_Exercise:_ For the data that follows, print the line with "D21G is expected", the line with "## E59S+S66N", and all lines between them, exactly as they stand. Omit pictures and add nothing.

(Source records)

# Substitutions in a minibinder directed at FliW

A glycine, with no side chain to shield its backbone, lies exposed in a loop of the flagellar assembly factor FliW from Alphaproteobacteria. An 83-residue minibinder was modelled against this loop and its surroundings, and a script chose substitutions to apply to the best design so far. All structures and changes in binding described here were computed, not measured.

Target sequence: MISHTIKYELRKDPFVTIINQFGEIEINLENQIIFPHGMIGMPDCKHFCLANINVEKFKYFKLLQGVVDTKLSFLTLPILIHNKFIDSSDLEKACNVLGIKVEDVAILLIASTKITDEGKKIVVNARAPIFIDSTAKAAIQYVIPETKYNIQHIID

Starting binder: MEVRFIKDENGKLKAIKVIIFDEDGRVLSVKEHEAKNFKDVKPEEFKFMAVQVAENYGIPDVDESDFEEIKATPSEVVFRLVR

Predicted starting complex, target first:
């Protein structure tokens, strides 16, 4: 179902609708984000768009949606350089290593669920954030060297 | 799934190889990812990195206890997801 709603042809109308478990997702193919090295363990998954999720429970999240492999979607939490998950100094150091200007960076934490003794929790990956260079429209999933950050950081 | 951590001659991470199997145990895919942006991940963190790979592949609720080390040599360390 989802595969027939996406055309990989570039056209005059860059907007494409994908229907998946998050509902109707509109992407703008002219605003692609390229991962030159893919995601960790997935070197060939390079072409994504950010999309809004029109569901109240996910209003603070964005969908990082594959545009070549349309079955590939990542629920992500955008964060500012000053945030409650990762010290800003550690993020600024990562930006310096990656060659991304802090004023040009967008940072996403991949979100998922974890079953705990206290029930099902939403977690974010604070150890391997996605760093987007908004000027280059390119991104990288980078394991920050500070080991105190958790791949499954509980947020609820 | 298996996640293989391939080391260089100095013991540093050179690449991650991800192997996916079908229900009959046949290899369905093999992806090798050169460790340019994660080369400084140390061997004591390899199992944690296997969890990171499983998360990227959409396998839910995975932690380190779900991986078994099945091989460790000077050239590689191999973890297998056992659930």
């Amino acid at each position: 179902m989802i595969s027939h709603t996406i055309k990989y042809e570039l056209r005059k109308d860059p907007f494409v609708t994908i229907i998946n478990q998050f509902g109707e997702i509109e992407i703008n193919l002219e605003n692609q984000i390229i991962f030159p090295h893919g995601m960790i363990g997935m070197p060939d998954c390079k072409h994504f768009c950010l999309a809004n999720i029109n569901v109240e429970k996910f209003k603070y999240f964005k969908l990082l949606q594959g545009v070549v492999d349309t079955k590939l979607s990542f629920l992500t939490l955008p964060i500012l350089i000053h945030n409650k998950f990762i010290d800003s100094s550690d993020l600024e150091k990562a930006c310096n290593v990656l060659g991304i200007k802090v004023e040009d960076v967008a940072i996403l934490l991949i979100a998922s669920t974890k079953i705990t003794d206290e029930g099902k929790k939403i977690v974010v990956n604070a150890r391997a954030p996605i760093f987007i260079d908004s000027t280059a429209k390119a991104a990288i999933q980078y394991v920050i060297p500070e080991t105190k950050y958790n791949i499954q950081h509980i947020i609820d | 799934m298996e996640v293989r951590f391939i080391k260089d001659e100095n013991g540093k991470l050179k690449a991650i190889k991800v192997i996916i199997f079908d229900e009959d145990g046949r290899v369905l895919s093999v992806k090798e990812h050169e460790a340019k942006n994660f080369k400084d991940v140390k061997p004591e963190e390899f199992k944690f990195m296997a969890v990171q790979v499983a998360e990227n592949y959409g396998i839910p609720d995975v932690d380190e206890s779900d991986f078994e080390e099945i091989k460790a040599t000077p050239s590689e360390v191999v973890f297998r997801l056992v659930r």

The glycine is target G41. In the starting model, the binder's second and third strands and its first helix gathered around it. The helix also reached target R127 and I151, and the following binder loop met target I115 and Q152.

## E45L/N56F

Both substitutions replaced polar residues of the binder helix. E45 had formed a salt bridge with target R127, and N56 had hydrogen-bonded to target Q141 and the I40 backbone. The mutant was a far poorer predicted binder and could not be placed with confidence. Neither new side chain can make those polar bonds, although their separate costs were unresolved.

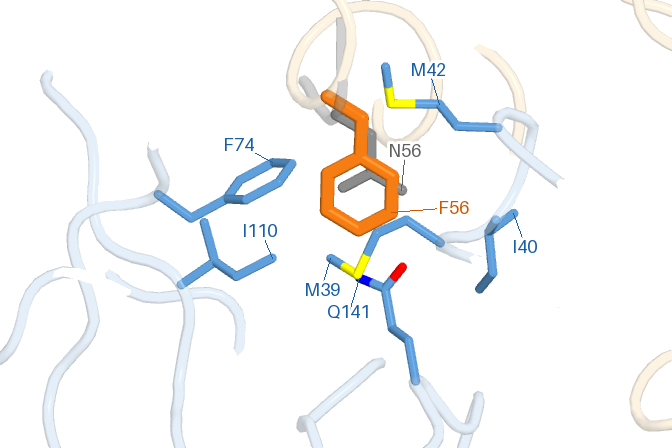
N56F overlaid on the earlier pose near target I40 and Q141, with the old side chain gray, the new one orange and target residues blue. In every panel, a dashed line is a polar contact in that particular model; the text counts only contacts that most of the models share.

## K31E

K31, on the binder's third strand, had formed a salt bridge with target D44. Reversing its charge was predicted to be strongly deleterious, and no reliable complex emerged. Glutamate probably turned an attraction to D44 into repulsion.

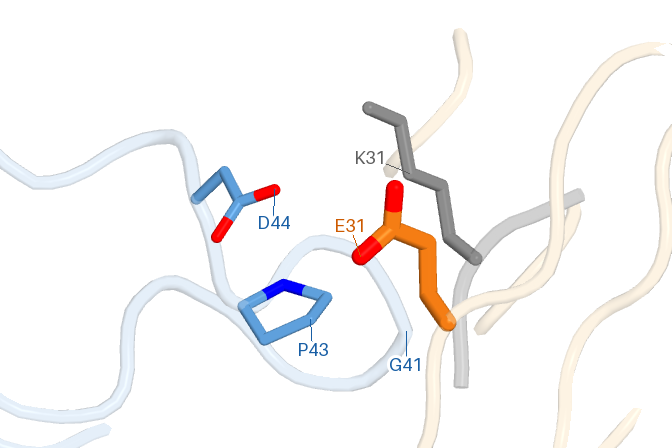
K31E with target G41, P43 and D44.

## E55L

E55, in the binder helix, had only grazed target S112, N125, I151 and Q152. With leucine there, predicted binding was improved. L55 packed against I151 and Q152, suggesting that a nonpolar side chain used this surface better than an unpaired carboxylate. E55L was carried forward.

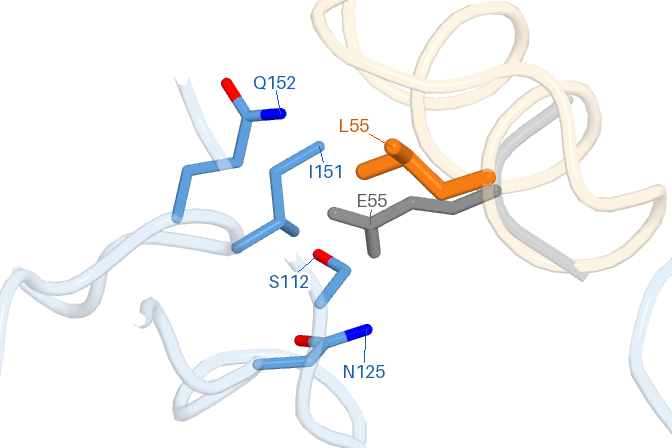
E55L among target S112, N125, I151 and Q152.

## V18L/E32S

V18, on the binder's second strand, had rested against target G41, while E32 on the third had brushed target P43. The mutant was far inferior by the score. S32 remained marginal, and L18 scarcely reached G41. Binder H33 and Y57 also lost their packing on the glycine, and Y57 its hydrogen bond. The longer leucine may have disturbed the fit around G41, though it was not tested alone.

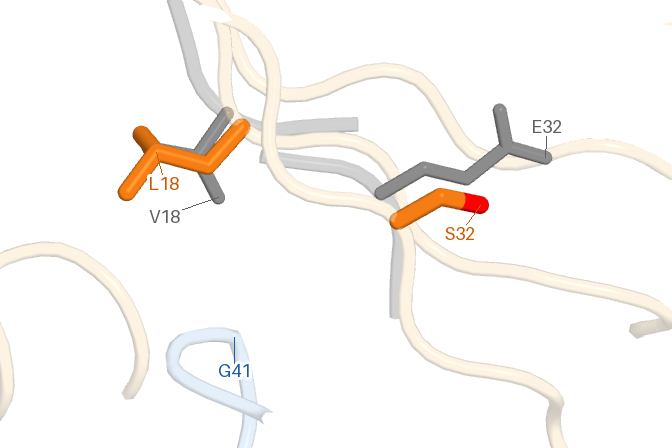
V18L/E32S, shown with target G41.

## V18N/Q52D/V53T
---
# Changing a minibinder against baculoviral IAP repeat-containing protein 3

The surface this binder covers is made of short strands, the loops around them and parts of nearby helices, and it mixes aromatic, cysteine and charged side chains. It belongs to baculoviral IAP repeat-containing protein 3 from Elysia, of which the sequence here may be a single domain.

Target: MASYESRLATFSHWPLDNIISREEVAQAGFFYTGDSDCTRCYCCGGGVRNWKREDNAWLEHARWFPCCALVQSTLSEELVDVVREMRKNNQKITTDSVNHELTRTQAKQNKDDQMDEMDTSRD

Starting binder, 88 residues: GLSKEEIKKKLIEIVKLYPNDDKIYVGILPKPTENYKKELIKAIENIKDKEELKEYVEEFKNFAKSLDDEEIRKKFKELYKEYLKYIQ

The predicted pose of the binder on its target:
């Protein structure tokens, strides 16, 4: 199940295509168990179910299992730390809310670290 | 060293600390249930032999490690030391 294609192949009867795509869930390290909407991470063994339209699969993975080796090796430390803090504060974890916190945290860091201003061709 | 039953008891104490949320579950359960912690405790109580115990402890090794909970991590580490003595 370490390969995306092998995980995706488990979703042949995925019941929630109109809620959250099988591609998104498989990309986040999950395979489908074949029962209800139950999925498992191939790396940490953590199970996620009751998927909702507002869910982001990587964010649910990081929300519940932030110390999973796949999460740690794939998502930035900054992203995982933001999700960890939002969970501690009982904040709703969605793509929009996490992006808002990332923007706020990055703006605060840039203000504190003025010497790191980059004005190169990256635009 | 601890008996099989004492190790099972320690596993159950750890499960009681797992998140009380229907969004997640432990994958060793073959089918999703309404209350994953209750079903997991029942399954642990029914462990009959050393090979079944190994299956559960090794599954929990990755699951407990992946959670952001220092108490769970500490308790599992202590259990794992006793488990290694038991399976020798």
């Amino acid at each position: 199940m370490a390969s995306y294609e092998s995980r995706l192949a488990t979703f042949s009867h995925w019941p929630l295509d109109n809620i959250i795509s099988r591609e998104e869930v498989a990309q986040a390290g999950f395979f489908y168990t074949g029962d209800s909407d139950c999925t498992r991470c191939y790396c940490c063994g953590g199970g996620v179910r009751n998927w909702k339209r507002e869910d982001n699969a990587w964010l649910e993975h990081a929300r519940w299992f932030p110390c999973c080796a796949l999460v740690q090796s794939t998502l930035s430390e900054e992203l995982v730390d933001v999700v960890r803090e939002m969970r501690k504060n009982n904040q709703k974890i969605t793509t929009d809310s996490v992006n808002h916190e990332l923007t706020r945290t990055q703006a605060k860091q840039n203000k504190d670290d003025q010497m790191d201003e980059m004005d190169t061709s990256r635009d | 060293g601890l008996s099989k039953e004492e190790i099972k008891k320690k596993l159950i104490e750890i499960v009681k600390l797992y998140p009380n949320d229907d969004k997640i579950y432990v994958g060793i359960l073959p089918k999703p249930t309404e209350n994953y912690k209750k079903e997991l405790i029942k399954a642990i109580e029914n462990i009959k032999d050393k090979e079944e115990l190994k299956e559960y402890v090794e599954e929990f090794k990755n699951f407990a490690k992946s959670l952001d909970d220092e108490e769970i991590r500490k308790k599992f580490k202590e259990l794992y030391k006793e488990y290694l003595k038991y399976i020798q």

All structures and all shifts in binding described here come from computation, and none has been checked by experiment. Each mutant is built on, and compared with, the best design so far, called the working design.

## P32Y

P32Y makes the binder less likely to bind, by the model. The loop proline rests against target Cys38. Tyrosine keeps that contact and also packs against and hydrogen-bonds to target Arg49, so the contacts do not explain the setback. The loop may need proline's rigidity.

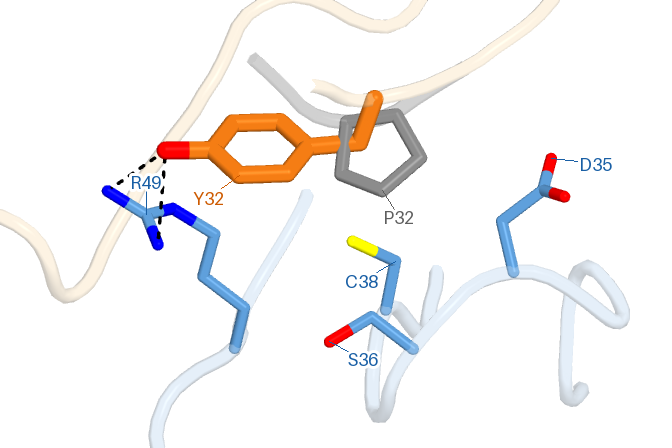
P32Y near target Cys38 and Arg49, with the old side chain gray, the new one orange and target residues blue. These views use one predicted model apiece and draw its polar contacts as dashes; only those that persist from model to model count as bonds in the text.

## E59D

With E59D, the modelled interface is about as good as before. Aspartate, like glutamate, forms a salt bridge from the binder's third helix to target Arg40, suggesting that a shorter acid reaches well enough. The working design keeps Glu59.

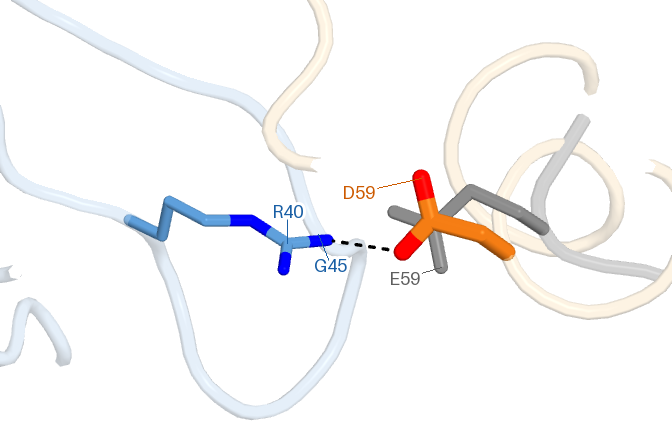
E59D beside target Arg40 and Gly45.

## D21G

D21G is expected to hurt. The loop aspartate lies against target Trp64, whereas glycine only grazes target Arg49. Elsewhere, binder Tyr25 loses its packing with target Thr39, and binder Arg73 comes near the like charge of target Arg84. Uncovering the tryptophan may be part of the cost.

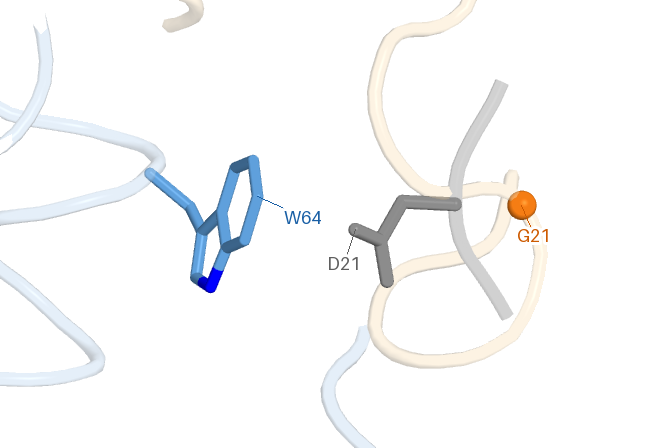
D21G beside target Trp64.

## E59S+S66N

_Output below:_
D21G is expected to hurt. The loop aspartate lies against target Trp64, whereas glycine only grazes target Arg49. Elsewhere, binder Tyr25 loses its packing with target Thr39, and binder Arg73 comes near the like charge of target Arg84. Uncovering the tryptophan may be part of the cost.

D21G beside target Trp64.

## E59S+S66N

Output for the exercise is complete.